Input records START

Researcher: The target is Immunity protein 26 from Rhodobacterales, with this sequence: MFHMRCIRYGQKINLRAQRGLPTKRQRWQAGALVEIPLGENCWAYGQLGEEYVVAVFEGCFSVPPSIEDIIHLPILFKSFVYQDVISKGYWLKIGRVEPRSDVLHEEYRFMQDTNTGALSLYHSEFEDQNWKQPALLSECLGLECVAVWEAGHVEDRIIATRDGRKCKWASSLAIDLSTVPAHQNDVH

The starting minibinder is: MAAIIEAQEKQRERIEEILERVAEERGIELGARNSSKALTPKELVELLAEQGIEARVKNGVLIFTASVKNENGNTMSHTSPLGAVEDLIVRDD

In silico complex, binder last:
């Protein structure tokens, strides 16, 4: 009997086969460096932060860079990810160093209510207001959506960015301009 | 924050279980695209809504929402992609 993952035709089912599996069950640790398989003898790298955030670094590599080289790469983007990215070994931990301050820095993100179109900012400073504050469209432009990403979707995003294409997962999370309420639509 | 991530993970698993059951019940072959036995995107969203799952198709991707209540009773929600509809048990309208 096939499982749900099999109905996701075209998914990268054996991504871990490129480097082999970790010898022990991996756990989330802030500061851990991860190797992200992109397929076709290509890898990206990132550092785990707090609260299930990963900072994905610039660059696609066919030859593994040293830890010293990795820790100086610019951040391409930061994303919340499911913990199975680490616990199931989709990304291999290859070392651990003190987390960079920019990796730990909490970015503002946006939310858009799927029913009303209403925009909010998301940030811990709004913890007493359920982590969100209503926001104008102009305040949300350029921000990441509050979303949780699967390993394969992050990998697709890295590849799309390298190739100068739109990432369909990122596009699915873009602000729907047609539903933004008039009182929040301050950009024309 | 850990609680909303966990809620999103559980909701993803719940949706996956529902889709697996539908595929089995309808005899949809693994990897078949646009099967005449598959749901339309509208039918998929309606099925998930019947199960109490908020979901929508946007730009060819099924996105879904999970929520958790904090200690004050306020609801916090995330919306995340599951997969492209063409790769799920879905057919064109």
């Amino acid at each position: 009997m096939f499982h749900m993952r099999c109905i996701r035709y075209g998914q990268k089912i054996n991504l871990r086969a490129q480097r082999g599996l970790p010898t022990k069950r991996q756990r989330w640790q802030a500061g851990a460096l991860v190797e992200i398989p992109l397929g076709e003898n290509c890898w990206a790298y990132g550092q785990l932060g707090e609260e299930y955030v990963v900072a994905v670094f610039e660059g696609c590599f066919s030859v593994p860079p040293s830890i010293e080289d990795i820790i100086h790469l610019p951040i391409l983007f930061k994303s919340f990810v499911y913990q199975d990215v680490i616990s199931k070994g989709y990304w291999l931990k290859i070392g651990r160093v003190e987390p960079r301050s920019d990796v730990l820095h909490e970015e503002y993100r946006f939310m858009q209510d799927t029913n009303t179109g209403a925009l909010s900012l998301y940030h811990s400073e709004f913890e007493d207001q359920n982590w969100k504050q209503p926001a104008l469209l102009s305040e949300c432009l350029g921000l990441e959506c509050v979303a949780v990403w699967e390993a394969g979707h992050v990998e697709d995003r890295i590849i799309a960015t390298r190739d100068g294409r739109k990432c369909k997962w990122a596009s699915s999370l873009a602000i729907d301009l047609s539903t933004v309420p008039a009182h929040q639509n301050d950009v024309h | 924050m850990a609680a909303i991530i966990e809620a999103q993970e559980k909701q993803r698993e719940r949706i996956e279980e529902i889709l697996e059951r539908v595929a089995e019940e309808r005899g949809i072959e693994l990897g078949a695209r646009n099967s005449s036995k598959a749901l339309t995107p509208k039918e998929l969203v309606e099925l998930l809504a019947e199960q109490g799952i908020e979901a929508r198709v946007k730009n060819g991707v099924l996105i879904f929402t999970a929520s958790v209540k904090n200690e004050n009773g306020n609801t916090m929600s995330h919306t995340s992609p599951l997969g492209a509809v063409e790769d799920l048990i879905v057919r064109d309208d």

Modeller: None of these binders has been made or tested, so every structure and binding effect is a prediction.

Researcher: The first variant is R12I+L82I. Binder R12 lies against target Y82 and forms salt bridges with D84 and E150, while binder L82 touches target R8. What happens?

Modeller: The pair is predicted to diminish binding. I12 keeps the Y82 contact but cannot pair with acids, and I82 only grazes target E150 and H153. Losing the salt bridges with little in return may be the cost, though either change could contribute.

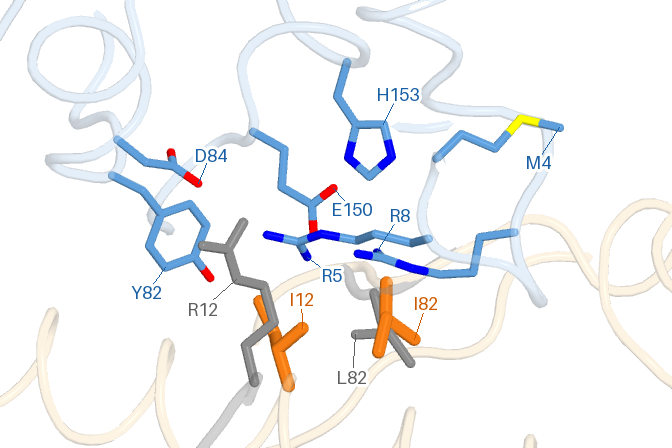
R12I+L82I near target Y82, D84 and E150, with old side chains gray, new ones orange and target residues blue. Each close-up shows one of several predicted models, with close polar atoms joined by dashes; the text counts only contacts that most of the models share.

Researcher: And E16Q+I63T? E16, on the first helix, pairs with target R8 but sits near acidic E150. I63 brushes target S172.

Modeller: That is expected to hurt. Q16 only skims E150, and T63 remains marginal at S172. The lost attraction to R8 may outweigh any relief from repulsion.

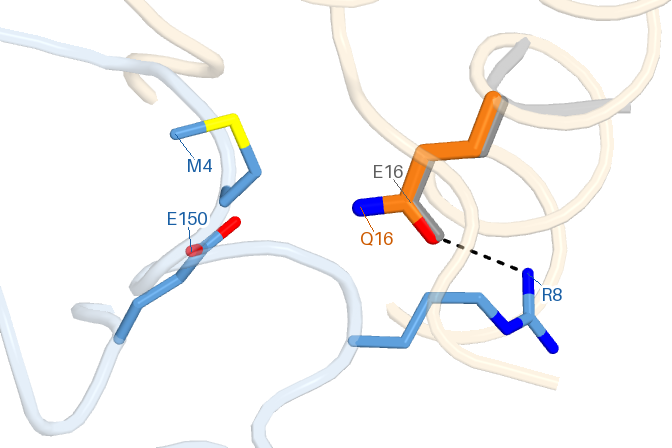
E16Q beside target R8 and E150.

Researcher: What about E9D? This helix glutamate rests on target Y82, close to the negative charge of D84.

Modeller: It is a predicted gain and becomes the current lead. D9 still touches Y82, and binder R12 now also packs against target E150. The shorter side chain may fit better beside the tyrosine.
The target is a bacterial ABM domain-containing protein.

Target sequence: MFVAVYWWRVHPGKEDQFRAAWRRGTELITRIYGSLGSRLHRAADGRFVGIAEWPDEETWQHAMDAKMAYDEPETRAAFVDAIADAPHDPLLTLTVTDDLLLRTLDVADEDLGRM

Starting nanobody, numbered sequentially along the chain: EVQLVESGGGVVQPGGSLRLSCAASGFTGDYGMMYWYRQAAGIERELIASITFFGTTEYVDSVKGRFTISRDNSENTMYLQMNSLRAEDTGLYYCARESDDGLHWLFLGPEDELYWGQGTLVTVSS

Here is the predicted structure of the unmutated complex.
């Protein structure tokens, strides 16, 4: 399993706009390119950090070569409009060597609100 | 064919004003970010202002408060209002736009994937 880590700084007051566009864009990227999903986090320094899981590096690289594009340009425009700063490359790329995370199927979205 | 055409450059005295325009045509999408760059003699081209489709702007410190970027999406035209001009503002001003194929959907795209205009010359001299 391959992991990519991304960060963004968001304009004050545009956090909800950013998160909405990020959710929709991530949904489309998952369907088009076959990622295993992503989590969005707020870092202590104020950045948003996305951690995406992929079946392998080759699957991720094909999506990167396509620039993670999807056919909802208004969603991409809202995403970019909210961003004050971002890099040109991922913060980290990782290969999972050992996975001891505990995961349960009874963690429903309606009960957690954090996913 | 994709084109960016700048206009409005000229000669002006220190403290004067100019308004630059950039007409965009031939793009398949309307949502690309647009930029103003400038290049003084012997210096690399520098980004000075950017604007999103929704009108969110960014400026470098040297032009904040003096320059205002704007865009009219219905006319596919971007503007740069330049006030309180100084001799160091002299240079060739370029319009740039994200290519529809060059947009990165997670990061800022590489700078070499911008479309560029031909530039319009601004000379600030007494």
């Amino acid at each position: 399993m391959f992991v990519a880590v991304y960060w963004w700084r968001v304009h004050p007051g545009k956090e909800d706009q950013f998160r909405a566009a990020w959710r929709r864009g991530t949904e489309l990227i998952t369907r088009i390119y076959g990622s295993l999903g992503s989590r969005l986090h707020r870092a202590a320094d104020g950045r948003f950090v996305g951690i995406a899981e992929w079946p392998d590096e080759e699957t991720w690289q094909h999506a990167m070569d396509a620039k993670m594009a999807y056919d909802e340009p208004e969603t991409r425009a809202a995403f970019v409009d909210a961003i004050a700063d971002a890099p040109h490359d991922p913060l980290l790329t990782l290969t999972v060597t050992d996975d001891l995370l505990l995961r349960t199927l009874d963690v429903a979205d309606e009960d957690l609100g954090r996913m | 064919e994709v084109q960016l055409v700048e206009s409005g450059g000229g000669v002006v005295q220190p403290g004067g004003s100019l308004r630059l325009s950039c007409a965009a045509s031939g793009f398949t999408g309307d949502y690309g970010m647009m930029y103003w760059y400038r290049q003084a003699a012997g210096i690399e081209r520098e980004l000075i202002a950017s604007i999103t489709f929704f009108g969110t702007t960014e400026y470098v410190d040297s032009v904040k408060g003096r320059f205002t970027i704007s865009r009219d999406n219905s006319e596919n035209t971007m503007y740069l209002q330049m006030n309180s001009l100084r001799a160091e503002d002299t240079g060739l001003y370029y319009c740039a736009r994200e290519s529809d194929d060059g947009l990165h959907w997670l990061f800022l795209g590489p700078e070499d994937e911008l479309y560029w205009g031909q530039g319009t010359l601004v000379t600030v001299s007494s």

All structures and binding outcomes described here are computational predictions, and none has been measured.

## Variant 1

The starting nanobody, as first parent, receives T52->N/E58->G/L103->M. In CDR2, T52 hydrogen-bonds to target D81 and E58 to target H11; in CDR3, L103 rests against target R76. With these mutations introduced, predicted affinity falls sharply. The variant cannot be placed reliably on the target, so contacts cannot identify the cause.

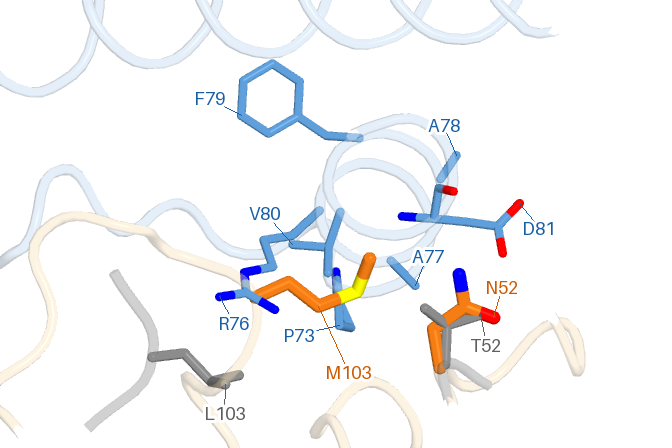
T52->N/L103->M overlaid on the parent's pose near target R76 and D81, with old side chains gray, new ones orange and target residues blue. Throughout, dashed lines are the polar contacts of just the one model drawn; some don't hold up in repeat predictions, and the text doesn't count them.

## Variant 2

Input records END

Read the entries and select each line where the word "Modeller" is found.

Modeller: None of these binders has been made or tested, so every structure and binding effect is a prediction.
Modeller: The pair is predicted to diminish binding. I12 keeps the Y82 contact but cannot pair with acids, and I82 only grazes target E150 and H153. Losing the salt bridges with little in return may be the cost, though either change could contribute.
Modeller: That is expected to hurt. Q16 only skims E150, and T63 remains marginal at S172. The lost attraction to R8 may outweigh any relief from repulsion.
Modeller: It is a predicted gain and becomes the current lead. D9 still touches Y82, and binder R12 now also packs against target E150. The shorter side chain may fit better beside the tyrosine.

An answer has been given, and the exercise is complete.